L’enquête prosopographique repose en premier lieu sur un dépouillement méthodique et parfois laborieux de sources nombreuses et diverses. Dans le cadre de ma thèse, c’est-à-dire le diocèse civil d’Asie (soit approximativement la moitié ouest de la Turquie actuelle), l’enquête documentaire a permis la rédaction des notices biographiques de plus de 1400 clercs, moines, moniales et ascètes. Ce recensement a nécessité l’étude d’environ 360 sources, auxquelles il convient d’ajouter quelque 200 publications épigraphiques (les inscriptions chrétiennes sont en effet nombreuses dans cette région) et sigillographiques (les sceaux sont en revanche rares avant le VIIe siècle). La tâche réalisée permet de mieux connaître l’histoire de la christianisation et des institutions ecclésiastiques d’Asie Mineure. L’idée de cette enquête remonte, comme vous l’avez noté, à l’historien et patristicien Henri Irénée Marrou dont l’œuvre m’a orienté vers l’histoire du christianisme ancien. Mais je dois à mon directeur de thèse, Denis Feissel, spécialiste d’épigraphie grecque chrétienne, de m’avoir proposé ce sujet de thèse ambitieux qui offre l’occasion, par la nécessité d’accomplir un vaste dépouillement, d’élargir et d’approfondir sa connaissance du patrimoine littéraire de l’Antiquité tardive.

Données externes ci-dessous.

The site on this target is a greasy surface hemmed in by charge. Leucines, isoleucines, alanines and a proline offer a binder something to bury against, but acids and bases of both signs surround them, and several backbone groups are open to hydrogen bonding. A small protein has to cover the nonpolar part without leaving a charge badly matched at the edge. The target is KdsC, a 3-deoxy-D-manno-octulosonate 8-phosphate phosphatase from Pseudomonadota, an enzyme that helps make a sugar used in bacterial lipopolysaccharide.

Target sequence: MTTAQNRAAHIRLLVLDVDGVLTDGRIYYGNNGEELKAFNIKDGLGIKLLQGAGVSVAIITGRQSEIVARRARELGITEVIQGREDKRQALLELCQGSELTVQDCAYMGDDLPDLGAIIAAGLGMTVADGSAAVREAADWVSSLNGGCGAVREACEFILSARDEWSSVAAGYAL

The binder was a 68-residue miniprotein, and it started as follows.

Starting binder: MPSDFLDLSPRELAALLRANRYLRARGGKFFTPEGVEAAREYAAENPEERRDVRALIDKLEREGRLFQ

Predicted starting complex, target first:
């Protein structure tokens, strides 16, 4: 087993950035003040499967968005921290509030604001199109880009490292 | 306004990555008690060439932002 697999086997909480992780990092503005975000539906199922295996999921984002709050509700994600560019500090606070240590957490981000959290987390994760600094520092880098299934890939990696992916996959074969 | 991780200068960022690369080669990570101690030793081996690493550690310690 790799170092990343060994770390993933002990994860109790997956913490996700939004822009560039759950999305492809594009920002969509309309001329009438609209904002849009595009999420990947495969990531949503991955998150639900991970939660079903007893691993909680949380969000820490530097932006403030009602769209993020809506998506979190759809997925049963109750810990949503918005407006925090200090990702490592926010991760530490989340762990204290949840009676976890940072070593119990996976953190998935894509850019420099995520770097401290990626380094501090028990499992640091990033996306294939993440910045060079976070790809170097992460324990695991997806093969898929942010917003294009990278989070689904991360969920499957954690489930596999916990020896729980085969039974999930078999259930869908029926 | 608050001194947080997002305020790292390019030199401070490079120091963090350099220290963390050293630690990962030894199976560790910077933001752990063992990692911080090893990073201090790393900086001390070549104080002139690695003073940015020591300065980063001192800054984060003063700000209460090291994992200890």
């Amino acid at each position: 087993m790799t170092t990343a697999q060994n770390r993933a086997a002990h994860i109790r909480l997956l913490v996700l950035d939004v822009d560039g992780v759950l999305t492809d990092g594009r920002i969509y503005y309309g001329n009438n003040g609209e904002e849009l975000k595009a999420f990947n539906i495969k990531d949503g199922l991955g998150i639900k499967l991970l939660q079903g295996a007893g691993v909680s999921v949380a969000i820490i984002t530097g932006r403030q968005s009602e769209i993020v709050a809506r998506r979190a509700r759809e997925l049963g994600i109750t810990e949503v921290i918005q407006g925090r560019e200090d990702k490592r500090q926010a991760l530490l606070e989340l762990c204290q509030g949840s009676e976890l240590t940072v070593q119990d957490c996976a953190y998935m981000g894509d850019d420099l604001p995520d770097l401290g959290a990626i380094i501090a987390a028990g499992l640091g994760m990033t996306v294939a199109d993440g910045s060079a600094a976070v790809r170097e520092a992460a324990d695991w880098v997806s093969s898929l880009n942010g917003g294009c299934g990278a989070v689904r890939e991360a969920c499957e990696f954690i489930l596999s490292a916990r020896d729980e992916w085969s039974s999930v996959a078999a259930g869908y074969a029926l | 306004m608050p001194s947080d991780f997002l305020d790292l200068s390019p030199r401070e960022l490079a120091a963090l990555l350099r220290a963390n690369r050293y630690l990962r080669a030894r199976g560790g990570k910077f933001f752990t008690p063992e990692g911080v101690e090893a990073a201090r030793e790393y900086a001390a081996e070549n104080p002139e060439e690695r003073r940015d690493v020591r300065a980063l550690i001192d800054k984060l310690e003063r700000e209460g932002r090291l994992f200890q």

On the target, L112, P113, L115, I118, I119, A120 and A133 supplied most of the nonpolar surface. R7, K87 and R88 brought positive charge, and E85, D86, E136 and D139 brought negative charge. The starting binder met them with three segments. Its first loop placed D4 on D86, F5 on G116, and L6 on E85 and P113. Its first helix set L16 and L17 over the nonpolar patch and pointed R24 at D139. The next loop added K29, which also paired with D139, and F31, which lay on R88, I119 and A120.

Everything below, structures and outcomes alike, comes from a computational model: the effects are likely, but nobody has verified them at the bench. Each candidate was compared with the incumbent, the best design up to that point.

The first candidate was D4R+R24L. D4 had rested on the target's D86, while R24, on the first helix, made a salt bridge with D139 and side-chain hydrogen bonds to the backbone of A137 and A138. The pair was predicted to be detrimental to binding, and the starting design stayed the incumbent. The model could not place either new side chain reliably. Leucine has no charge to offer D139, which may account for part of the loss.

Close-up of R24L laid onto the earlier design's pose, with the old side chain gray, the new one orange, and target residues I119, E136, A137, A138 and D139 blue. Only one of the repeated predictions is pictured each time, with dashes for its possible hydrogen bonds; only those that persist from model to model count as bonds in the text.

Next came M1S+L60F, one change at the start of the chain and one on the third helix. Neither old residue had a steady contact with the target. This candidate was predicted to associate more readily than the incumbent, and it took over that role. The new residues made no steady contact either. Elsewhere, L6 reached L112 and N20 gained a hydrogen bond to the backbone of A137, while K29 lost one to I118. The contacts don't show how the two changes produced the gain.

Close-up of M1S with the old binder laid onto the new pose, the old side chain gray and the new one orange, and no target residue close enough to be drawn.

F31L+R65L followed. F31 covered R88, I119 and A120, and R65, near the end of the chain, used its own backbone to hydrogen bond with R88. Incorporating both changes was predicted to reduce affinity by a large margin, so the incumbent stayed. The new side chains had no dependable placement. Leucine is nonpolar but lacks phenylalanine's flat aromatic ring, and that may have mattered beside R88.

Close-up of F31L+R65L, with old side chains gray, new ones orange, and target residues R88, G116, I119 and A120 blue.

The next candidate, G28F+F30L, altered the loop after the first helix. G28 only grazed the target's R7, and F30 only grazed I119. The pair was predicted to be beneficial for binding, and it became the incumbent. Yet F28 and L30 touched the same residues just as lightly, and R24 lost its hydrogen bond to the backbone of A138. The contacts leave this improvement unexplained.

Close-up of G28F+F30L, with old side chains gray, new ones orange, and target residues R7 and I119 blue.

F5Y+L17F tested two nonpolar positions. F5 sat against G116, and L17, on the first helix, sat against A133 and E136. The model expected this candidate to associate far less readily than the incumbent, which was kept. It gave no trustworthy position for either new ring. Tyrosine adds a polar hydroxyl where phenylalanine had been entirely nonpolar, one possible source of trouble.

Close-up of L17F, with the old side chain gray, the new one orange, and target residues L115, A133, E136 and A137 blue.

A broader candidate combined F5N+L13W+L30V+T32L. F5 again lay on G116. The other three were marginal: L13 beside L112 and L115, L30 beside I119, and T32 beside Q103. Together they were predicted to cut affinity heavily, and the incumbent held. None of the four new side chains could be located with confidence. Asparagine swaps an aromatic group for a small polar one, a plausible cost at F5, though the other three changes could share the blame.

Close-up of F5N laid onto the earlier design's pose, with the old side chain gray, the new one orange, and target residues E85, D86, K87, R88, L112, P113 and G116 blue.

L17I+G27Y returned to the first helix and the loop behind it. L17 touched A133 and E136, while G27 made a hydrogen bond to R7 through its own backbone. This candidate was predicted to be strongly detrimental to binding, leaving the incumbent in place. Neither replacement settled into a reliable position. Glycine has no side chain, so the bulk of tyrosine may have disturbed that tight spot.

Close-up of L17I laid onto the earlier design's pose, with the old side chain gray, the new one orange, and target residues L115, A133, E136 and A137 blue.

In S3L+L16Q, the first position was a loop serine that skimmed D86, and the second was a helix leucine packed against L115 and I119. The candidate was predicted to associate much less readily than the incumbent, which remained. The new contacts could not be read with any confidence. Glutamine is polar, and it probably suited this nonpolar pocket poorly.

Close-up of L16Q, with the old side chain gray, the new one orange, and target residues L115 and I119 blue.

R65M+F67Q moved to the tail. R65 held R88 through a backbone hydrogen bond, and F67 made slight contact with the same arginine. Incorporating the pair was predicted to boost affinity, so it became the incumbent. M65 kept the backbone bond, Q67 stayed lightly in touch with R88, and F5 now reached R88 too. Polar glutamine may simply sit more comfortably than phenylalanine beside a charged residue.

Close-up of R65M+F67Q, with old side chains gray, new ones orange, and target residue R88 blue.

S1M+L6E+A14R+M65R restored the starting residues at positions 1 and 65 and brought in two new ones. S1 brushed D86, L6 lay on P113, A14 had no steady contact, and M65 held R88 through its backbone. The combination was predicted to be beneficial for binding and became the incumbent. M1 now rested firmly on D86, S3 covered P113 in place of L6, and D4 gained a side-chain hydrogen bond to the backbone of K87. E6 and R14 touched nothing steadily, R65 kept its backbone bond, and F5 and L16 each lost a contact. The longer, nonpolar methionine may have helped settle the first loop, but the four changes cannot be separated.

D’autres projets dans le domaine de la prosopographie ou en lien avec le monde de l’Asie mineure ?

L’enquête prosopographique remonte au milieu du siècle dernier avec la répartition des tâches entre chercheurs anglo-saxons pour les élites civiles, militaires et culturelles, et chercheurs français pour les milieux cléricaux, monastiques ainsi que les laïcs engagés dans la vie de l’Église. À l’heure actuelle, deux projets sont déjà bien avancés pour les Gaules et la péninsule Ibérique et il existe des pistes de recherches du côté de l’Orient grec où les sources sont considérables, en particulier en Syrie et surtout en Égypte. À titre personnel, je suis engagé aux côtés de Sophie Métivier de l’université Paris 1 dans la réalisation d’un nouveau volume consacré au diocèse du Pont (en gros la moitié orientale de la Turquie moderne).

Un coup de cœur pour un article ou un ouvrage récent qui vous semble apporter de nouvelles clés de compréhension sur ce monde microasiate qui vous est si familier ?

Il n’existe pas de publications très récentes sur l’histoire de l’Asie Mineure dans l’Antiquité tardive, a fortiori sur l’histoire du christianisme dans cette région. En français, je conseille les articles fort nombreux de l’épigraphiste Louis Robert qui couvrent tous les aspects de l’histoire de l’Asie Mineure. Pour ceux qui lisent l’anglais, je conseille le deuxième volume du beau livre de l’historien et épigraphiste anglais Stephen Mitchell, intitulé Anatolia. Land, Men and Gods in Asia Minor, 2. The Rise of the Church, Oxford, 1993.